Work environment, opportunities and salary
Oral and maxillofacial surgeons work for hospitals, large medical centers and dental practices. Similar to other dental and medical specialties, oral surgeons need to have strong leadership skills. They also need to be detail oriented, since many surgeries require that even the smallest detail be followed exactly.
Physically, surgeons need to have steady hands and stamina. Oral surgery often involves hours spent on your feet. As a maxillofacial surgeon, you will also need to be able to handle stress and stay calm in difficult situations.
Advancement opportunities may include becoming a professor at a dental school or supervising residents in training. In addition to working for a dental practice or healthcare facility, many oral and maxillofacial surgeons open up their own practices.
The salary for an oral surgeon will depend on the amount of experience the doctor has, their geographic location and what type of facility or practice they work for. According to Forbes Magazine, the average salary for an oral and maxillofacial surgeon in the United States in 2013 was $218,000 a year.
Pros and Cons
As with all careers in healthcare, there are pros and cons to becoming an oral and maxillofacial surgeon. The amount of time it takes to train to become an oral surgeon is lengthy. Four years of undergrad work, four years of dental school and four to six years of residency is a long time. Some people may see this as a negative. The cost of schooling for that long also needs to be taken into consideration when choosing a career path.
In addition, oral and maxillofacial surgeons often work very long hours. Surgery within the oral cavity and maxillofacial area is often very complex and can be high pressure. Oral surgeons may also need to be on call since emergencies that require immediate treatment may occur.
On the plus side, the work can be very challenging and extremely interesting. Surgeons often treat patients with a variety of conditions and injuries. The variety of work can keep the job exciting. Most people who go into oral and maxillofacial surgery probably enjoy learning. The field is always evolving, which presents many ongoing opportunities to learn new skills and procedures.

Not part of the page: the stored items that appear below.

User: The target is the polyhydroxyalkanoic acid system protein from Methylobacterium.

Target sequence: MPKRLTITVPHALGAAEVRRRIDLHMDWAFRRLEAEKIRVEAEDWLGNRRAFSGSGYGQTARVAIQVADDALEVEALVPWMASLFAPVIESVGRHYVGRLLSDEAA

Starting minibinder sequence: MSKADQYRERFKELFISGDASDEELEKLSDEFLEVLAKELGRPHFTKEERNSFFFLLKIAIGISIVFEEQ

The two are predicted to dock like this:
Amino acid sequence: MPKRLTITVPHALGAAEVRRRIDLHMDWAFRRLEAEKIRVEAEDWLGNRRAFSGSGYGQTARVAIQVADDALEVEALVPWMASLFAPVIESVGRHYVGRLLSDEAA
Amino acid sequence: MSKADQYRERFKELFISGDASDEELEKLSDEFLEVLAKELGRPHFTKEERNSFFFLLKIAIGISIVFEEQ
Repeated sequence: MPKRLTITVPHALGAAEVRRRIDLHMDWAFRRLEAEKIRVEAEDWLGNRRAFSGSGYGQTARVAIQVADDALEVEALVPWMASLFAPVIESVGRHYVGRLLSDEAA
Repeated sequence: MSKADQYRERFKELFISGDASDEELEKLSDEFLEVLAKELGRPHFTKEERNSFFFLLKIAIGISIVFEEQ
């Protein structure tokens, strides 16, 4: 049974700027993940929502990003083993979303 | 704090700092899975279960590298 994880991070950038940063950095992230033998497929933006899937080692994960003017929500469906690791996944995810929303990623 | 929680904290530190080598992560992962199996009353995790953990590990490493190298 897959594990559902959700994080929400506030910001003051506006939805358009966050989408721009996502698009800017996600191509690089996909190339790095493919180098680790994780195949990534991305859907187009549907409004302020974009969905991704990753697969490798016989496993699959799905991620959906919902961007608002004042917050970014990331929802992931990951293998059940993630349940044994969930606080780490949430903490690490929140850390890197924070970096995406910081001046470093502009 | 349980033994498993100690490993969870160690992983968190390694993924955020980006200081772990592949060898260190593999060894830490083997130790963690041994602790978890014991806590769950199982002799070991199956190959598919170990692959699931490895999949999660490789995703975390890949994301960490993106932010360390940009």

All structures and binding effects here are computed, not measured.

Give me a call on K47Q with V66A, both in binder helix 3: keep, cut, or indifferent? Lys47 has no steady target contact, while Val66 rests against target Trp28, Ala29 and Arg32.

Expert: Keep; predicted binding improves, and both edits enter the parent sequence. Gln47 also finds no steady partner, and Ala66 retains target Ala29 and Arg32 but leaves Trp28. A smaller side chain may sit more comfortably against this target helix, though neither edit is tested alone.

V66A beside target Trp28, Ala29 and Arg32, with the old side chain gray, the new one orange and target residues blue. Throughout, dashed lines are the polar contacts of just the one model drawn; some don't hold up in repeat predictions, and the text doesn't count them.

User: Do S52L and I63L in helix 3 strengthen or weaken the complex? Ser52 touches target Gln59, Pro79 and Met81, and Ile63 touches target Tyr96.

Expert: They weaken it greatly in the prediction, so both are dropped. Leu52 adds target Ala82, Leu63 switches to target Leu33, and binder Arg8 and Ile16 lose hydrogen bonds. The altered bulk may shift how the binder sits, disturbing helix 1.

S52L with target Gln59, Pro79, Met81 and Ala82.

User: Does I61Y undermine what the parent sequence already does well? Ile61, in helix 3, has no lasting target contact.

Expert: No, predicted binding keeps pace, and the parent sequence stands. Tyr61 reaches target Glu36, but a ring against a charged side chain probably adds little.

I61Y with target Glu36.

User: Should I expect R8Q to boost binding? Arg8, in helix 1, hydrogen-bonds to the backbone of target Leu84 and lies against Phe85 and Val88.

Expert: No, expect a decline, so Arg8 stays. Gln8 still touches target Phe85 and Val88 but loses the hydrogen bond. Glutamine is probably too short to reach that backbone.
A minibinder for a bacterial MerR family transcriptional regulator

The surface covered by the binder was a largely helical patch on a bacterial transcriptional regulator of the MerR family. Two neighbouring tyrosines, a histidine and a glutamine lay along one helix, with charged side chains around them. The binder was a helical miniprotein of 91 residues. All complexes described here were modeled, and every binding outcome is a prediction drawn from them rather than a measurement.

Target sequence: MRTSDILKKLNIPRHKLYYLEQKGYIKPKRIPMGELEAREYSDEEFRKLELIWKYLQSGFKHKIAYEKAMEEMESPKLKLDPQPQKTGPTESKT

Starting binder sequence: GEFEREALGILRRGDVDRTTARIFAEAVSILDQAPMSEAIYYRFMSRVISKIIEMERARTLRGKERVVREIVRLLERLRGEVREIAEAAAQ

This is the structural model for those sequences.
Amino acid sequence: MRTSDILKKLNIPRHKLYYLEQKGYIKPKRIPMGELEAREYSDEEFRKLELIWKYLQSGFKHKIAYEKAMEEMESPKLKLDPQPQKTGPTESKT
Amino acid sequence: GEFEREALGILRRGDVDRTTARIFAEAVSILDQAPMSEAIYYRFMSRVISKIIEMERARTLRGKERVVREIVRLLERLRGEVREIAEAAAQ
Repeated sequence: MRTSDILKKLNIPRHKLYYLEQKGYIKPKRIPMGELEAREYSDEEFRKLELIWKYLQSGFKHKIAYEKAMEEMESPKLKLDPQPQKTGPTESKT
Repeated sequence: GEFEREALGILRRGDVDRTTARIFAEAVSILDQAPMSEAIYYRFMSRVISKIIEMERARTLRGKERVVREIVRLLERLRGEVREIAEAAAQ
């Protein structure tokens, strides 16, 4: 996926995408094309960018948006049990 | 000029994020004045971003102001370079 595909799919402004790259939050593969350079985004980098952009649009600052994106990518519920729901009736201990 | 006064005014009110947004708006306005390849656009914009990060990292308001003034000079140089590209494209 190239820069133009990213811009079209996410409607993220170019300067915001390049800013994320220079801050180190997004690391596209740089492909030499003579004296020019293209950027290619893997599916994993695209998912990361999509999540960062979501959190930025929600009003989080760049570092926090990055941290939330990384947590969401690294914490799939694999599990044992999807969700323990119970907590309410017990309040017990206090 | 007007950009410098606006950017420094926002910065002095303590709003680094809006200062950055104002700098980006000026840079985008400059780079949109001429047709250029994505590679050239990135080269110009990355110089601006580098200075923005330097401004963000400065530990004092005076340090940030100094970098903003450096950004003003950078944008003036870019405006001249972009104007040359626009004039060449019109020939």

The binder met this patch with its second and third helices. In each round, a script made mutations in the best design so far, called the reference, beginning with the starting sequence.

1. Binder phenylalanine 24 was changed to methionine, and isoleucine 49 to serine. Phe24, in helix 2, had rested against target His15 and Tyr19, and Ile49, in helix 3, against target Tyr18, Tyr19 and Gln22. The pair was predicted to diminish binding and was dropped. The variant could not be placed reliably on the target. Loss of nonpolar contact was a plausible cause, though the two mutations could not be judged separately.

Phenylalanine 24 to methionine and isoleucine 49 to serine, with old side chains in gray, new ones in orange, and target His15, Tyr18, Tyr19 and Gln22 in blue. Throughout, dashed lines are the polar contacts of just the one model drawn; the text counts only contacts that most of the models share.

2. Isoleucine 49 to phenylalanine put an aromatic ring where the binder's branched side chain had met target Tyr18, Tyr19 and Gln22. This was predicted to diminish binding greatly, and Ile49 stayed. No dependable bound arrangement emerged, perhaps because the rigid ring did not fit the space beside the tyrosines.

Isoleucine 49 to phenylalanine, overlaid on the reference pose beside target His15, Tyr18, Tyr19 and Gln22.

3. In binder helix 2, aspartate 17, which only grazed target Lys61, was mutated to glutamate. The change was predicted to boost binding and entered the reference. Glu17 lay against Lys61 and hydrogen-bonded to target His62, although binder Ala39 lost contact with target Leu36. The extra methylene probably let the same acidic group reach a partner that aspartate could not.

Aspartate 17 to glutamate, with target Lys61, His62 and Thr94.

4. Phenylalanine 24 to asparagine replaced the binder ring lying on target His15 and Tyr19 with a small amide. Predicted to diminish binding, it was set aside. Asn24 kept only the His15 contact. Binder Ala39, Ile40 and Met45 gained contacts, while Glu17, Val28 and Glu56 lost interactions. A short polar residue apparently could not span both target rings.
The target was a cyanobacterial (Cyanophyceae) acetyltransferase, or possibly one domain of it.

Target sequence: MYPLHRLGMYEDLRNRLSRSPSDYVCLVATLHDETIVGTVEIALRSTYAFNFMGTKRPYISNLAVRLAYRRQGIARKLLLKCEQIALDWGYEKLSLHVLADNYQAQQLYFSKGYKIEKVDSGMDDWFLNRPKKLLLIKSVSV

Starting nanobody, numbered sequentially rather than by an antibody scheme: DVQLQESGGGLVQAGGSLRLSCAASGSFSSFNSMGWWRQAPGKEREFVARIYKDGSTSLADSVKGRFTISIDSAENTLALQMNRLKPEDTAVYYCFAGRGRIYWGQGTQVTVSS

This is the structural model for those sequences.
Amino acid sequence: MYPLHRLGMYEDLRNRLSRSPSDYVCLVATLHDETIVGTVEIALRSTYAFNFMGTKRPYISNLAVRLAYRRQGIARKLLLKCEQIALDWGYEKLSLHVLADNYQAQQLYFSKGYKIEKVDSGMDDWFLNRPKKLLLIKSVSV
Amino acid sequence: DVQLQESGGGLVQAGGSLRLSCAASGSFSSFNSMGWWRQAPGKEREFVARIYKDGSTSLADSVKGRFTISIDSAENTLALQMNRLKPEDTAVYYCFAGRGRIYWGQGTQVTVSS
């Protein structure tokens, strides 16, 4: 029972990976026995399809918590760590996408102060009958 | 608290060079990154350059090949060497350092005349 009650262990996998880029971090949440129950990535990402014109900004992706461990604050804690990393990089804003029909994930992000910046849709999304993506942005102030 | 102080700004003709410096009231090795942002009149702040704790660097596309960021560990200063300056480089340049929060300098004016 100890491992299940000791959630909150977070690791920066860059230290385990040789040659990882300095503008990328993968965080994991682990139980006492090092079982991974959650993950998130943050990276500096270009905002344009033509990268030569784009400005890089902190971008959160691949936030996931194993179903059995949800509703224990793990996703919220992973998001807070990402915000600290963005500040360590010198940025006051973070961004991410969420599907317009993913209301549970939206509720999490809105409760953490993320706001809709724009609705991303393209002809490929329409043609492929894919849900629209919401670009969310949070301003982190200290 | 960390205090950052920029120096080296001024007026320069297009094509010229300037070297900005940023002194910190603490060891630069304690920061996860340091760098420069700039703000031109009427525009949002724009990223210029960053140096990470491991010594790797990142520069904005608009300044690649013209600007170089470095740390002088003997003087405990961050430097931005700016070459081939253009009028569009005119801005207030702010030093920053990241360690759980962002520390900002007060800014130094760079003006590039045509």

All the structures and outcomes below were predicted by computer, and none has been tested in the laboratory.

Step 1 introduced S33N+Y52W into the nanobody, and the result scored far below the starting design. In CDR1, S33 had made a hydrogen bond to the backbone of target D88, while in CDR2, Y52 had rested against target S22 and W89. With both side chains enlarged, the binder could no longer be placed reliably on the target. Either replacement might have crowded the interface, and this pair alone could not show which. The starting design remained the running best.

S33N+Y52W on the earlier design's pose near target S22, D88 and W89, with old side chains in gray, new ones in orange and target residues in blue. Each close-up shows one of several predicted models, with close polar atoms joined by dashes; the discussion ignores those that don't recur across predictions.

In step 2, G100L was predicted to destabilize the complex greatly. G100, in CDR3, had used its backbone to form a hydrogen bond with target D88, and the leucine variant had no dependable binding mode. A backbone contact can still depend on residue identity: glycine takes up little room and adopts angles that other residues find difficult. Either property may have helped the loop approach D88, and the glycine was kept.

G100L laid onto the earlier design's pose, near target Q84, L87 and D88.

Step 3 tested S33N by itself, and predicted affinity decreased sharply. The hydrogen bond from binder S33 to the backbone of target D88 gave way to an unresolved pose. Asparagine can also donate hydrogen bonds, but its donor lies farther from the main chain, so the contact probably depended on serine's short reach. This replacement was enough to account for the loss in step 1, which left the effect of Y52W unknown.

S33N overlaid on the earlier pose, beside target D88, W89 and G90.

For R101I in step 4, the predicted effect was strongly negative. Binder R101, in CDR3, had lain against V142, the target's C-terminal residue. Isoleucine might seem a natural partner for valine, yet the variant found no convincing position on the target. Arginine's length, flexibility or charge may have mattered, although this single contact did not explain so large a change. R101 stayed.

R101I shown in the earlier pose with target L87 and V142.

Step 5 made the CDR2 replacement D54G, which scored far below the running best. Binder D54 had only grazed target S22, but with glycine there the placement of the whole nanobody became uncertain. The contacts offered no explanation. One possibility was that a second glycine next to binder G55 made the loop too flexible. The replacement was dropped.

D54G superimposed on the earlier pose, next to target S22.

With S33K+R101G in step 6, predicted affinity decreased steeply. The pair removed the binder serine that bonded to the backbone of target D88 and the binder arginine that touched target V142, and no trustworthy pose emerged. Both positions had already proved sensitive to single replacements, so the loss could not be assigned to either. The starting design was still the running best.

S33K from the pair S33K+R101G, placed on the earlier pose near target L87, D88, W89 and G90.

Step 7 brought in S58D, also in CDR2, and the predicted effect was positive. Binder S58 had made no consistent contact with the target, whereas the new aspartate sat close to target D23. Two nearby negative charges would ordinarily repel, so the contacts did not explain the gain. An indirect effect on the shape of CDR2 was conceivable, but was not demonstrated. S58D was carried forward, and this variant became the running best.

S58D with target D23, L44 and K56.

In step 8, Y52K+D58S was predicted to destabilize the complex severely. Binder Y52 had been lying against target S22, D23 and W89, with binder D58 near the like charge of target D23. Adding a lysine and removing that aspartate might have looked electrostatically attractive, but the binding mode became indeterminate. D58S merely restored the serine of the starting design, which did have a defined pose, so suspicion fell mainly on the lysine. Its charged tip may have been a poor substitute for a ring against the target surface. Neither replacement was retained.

Working as an oral and maxillofacial surgeon can also be very rewarding. Facial and oral abnormalities may not only interfere with a person’s ability to function normally, it can impact every aspect of their life. Surgeons have the opportunity to restore a person’s ability to eat, talk and live normally. Oral and maxillofacial surgeons do not only restore function and appearance—they restore lives. Playing a part in something like that can be worth all the time and money that went into training.